### [WHAT YOU HAVE TO DO]
Your output should be the lines of the data that follow, reproduced exactly from the first through the line bearing "Predicted complex (target, then".

### [RECORD EXTRACTS]
:::::

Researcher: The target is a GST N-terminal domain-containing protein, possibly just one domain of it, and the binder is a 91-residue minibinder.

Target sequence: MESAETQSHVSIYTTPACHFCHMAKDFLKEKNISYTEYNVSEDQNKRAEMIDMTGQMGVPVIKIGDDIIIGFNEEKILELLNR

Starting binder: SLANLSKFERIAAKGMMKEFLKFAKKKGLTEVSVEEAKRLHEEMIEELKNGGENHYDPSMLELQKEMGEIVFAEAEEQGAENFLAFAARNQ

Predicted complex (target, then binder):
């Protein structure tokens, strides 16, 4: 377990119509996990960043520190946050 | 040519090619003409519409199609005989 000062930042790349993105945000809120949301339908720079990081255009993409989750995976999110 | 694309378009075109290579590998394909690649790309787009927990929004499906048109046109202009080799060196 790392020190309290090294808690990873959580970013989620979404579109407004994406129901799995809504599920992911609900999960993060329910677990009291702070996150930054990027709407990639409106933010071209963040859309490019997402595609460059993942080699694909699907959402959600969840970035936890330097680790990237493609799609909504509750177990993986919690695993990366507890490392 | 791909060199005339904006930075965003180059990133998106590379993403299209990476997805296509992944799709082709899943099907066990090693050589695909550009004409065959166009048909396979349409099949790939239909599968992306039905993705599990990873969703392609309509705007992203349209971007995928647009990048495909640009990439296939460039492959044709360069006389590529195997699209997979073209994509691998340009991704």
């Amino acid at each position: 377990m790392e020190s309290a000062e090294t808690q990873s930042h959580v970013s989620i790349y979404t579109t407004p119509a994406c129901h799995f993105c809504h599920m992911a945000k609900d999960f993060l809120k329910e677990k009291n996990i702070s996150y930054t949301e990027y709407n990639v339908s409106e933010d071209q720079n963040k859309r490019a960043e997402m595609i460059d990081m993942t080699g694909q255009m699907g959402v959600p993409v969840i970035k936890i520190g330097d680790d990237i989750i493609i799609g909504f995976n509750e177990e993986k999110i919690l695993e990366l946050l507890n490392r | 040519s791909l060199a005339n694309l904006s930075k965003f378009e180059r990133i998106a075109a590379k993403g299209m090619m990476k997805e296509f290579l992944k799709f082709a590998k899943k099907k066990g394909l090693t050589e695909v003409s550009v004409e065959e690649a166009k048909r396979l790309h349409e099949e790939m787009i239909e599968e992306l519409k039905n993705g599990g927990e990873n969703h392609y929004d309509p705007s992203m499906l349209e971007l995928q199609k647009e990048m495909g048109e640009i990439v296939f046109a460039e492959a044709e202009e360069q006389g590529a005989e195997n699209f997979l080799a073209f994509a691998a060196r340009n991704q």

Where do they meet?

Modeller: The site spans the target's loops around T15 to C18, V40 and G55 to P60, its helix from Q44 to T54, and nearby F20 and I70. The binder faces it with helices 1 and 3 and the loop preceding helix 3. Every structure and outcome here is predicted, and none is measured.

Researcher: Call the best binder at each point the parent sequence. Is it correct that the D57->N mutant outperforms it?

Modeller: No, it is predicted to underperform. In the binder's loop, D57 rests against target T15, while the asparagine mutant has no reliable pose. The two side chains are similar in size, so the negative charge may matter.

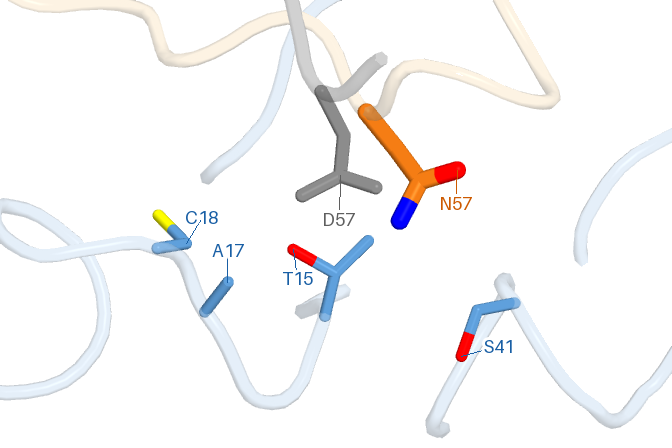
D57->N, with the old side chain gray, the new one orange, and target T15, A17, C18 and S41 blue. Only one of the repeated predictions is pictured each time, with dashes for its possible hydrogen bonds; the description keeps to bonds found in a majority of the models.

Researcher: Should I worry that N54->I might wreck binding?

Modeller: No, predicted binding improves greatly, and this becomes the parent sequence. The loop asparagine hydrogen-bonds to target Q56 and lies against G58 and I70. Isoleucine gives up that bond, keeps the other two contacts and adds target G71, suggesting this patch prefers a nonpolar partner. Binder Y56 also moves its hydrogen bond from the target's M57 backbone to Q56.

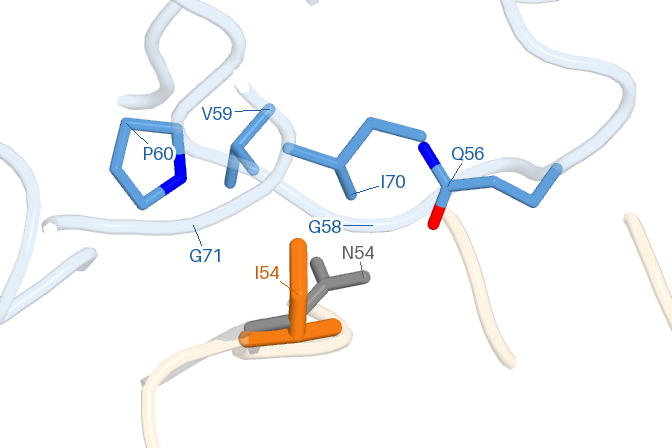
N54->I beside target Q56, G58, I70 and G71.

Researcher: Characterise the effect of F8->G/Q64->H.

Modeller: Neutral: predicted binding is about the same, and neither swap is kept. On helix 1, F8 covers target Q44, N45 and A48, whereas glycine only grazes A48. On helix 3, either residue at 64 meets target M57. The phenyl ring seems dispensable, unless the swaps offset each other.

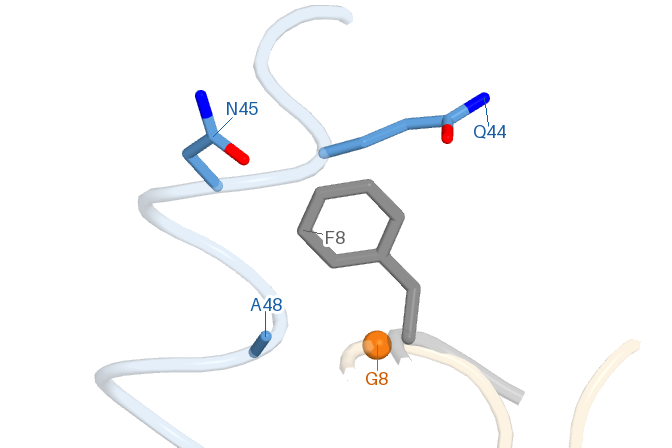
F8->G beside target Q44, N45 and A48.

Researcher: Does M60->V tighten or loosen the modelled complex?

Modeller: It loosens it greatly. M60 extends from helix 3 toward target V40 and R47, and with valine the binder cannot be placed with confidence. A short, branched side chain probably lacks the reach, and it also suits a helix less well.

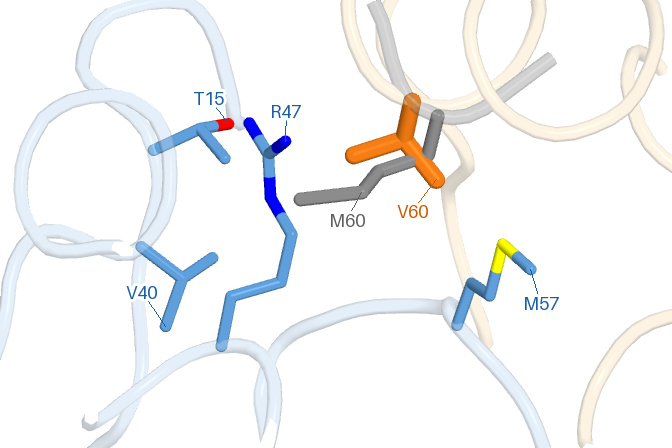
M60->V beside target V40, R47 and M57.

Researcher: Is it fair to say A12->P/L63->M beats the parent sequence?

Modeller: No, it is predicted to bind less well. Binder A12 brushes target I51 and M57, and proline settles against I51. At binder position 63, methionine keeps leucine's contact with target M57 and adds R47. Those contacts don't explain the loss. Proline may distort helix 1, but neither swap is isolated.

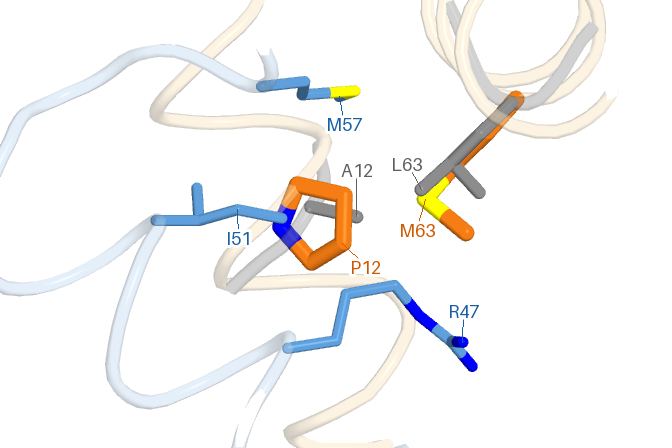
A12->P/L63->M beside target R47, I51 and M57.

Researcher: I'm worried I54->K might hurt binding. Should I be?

:::::

### [REPLY TO THE TASK]
Researcher: The target is a GST N-terminal domain-containing protein, possibly just one domain of it, and the binder is a 91-residue minibinder.

Target sequence: MESAETQSHVSIYTTPACHFCHMAKDFLKEKNISYTEYNVSEDQNKRAEMIDMTGQMGVPVIKIGDDIIIGFNEEKILELLNR

Starting binder: SLANLSKFERIAAKGMMKEFLKFAKKKGLTEVSVEEAKRLHEEMIEELKNGGENHYDPSMLELQKEMGEIVFAEAEEQGAENFLAFAARNQ

Predicted complex (target, then binder):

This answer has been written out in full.